*PROBLEM*. Set down exactly the entries below, beginning at their first line and ending at the line with "In silico complex, binder".
--- START ---
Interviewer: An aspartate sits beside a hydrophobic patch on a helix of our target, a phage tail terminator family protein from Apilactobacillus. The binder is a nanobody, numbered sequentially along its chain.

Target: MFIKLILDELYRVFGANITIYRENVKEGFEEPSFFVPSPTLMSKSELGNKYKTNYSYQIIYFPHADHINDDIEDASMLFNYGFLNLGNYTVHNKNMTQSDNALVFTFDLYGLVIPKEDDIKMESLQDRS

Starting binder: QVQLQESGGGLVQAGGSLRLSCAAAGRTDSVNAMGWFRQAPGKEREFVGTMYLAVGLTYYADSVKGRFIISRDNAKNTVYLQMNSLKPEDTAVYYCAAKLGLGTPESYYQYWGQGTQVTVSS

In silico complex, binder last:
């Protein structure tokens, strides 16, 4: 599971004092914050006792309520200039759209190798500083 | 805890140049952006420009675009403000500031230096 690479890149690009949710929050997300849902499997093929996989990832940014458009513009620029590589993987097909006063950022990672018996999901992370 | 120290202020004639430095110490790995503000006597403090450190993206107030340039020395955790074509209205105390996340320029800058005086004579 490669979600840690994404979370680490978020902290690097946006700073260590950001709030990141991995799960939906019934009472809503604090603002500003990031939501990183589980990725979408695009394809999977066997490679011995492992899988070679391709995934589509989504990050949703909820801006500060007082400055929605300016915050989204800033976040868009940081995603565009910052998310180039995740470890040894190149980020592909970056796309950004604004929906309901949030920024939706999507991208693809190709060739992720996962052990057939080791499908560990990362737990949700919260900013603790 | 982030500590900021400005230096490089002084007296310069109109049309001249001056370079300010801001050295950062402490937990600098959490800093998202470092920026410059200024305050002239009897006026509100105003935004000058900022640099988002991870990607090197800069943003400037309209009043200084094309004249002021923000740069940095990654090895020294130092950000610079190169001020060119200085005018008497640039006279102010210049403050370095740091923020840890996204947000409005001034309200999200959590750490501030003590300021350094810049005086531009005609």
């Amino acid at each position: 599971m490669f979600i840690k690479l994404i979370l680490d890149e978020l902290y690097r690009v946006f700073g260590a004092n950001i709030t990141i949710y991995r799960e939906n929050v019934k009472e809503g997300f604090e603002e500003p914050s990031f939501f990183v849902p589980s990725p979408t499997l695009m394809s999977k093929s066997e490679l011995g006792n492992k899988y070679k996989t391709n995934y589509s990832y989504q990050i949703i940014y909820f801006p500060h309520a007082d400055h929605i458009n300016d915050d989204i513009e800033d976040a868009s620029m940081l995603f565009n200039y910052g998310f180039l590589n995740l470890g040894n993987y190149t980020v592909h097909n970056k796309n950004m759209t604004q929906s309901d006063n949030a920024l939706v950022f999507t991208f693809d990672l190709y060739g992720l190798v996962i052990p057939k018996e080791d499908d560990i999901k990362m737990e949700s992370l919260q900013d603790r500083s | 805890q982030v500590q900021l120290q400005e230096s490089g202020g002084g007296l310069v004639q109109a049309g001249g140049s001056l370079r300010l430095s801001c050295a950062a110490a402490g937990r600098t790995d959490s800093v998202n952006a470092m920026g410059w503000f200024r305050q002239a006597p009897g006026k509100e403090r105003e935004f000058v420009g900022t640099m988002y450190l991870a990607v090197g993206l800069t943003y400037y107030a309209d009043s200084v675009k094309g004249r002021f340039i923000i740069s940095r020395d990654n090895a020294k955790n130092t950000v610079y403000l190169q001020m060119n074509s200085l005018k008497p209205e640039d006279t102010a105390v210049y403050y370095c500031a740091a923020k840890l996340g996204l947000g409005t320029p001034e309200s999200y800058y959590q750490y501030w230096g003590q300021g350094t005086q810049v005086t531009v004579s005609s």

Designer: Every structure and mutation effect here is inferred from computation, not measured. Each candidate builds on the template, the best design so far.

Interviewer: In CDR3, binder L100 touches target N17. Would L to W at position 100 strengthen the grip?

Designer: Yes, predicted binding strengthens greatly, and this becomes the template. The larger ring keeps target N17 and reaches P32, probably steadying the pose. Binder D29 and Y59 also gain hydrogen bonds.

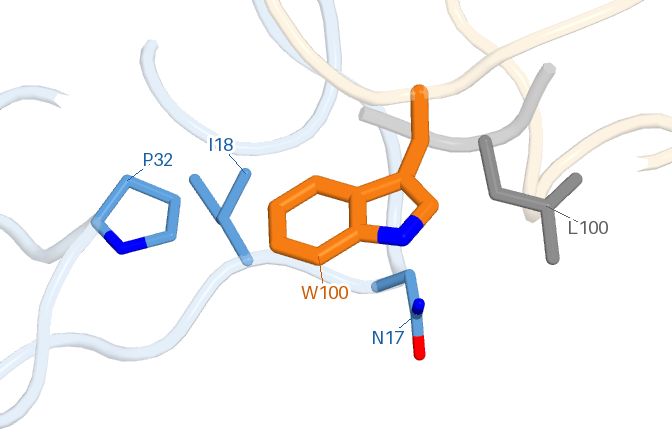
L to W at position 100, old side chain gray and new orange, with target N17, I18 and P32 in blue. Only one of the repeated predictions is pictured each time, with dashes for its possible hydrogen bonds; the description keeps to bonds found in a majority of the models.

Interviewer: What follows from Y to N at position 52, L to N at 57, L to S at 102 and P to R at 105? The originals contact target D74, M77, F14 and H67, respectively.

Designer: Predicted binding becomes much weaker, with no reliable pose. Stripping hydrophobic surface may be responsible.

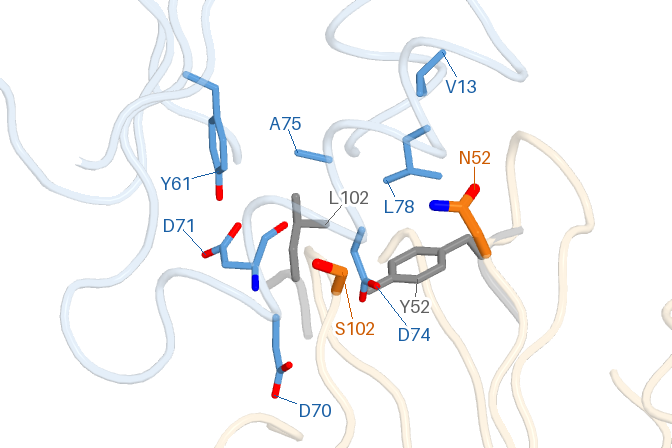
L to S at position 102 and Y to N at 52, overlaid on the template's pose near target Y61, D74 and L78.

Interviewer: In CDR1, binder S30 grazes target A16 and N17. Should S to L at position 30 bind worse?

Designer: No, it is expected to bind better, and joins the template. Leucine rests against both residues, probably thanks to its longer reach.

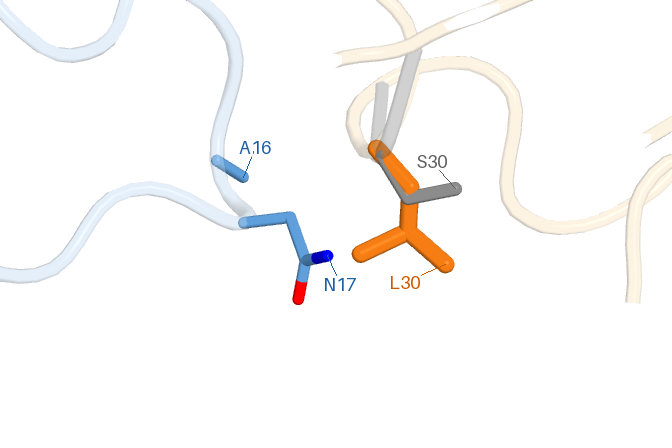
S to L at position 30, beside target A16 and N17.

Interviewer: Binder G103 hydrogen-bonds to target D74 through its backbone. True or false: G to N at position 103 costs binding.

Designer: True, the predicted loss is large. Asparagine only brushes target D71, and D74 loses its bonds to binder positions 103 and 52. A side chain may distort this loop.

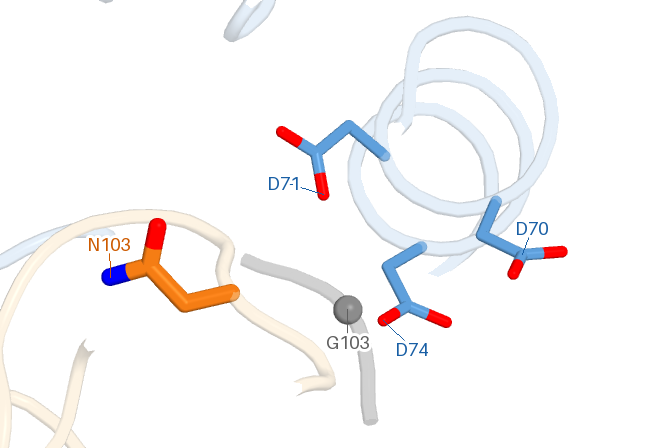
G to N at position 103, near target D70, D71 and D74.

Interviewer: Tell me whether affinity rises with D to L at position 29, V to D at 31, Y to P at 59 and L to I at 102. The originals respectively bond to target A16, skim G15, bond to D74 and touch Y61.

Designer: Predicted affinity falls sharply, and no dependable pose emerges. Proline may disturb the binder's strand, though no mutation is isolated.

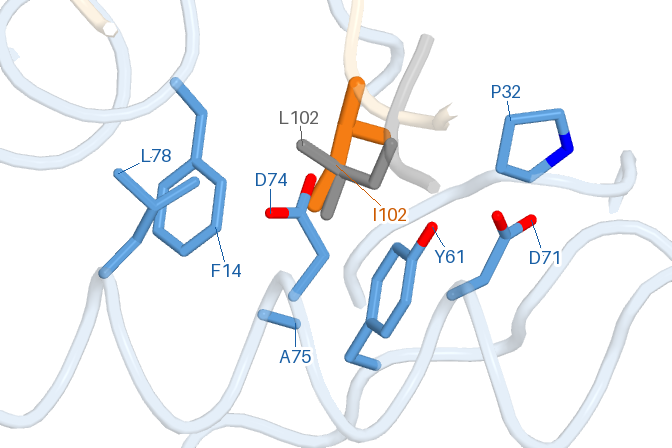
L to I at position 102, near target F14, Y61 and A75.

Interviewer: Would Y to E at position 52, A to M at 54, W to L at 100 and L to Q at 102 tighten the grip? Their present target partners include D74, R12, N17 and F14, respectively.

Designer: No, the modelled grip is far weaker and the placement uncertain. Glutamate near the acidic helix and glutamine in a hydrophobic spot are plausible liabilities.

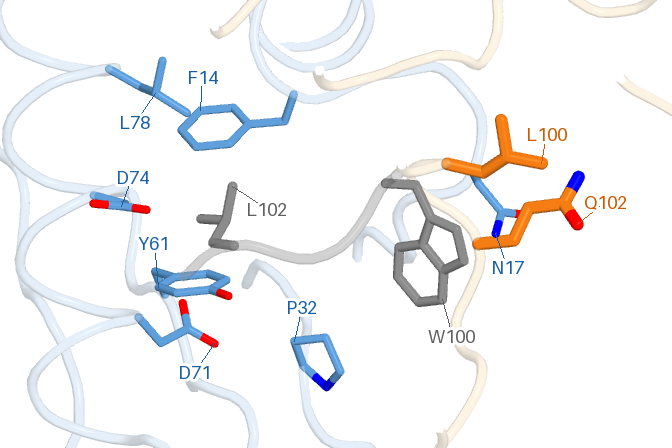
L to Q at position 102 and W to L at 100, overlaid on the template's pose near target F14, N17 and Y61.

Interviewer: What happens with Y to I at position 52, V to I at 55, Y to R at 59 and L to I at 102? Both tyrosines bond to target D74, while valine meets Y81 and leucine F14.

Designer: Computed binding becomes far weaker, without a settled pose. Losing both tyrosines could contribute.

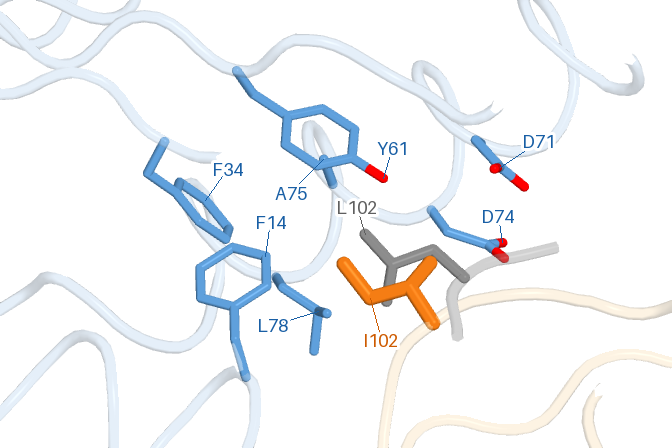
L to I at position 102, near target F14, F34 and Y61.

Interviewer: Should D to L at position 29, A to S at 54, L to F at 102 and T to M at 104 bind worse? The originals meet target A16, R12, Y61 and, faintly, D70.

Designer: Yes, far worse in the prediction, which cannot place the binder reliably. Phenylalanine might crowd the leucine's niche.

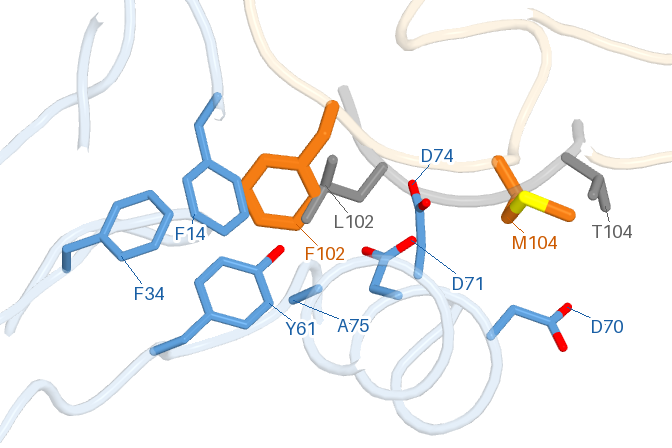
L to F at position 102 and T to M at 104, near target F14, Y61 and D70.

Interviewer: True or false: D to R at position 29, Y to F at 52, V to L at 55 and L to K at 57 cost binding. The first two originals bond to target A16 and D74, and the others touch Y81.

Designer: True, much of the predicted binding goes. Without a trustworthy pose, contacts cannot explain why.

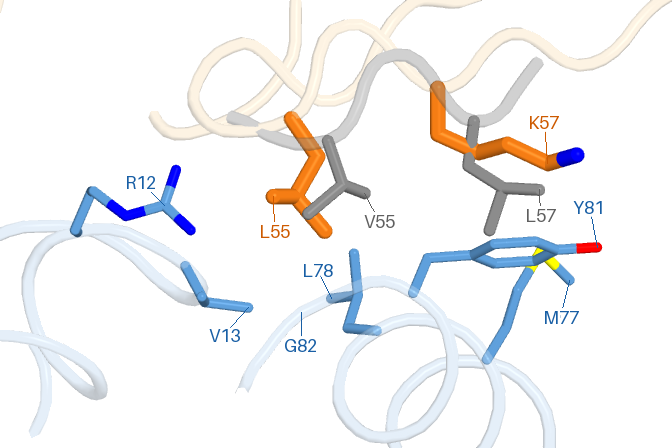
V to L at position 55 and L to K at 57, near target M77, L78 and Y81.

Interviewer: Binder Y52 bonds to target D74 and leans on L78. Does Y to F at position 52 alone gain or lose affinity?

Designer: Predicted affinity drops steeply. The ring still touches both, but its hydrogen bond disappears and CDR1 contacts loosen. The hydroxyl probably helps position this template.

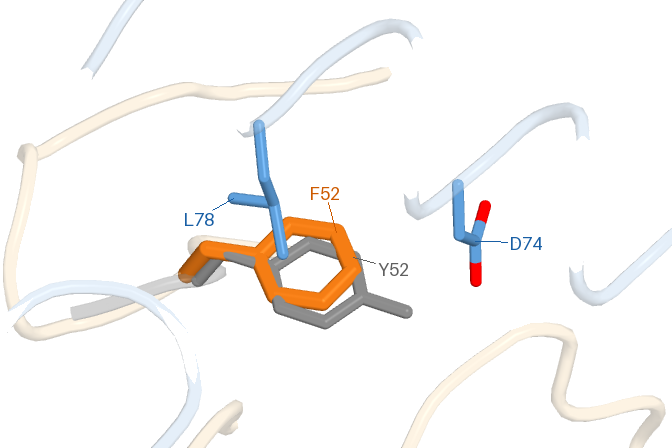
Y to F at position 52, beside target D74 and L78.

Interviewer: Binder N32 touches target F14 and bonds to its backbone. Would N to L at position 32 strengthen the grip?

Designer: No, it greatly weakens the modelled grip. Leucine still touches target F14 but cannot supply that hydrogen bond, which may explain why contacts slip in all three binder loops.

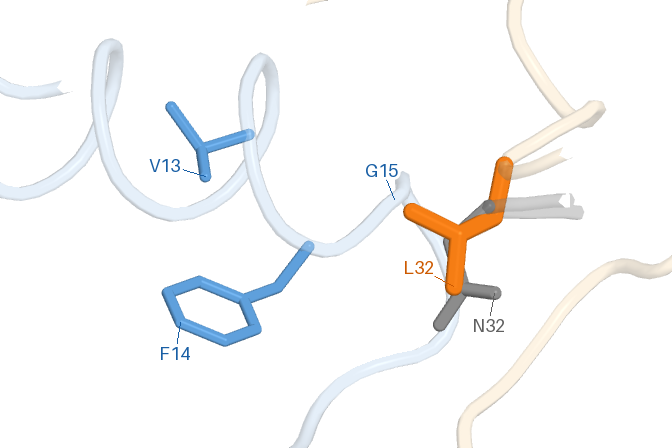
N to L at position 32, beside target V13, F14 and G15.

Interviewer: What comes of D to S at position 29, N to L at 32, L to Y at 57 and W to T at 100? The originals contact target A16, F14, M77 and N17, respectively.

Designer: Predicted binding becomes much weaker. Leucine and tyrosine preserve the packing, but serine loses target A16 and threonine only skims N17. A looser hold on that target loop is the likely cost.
--- END ---
*SOLUTION TO THIS EXERCISE*.
Interviewer: An aspartate sits beside a hydrophobic patch on a helix of our target, a phage tail terminator family protein from Apilactobacillus. The binder is a nanobody, numbered sequentially along its chain.

Target: MFIKLILDELYRVFGANITIYRENVKEGFEEPSFFVPSPTLMSKSELGNKYKTNYSYQIIYFPHADHINDDIEDASMLFNYGFLNLGNYTVHNKNMTQSDNALVFTFDLYGLVIPKEDDIKMESLQDRS

Starting binder: QVQLQESGGGLVQAGGSLRLSCAAAGRTDSVNAMGWFRQAPGKEREFVGTMYLAVGLTYYADSVKGRFIISRDNAKNTVYLQMNSLKPEDTAVYYCAAKLGLGTPESYYQYWGQGTQVTVSS

In silico complex, binder last:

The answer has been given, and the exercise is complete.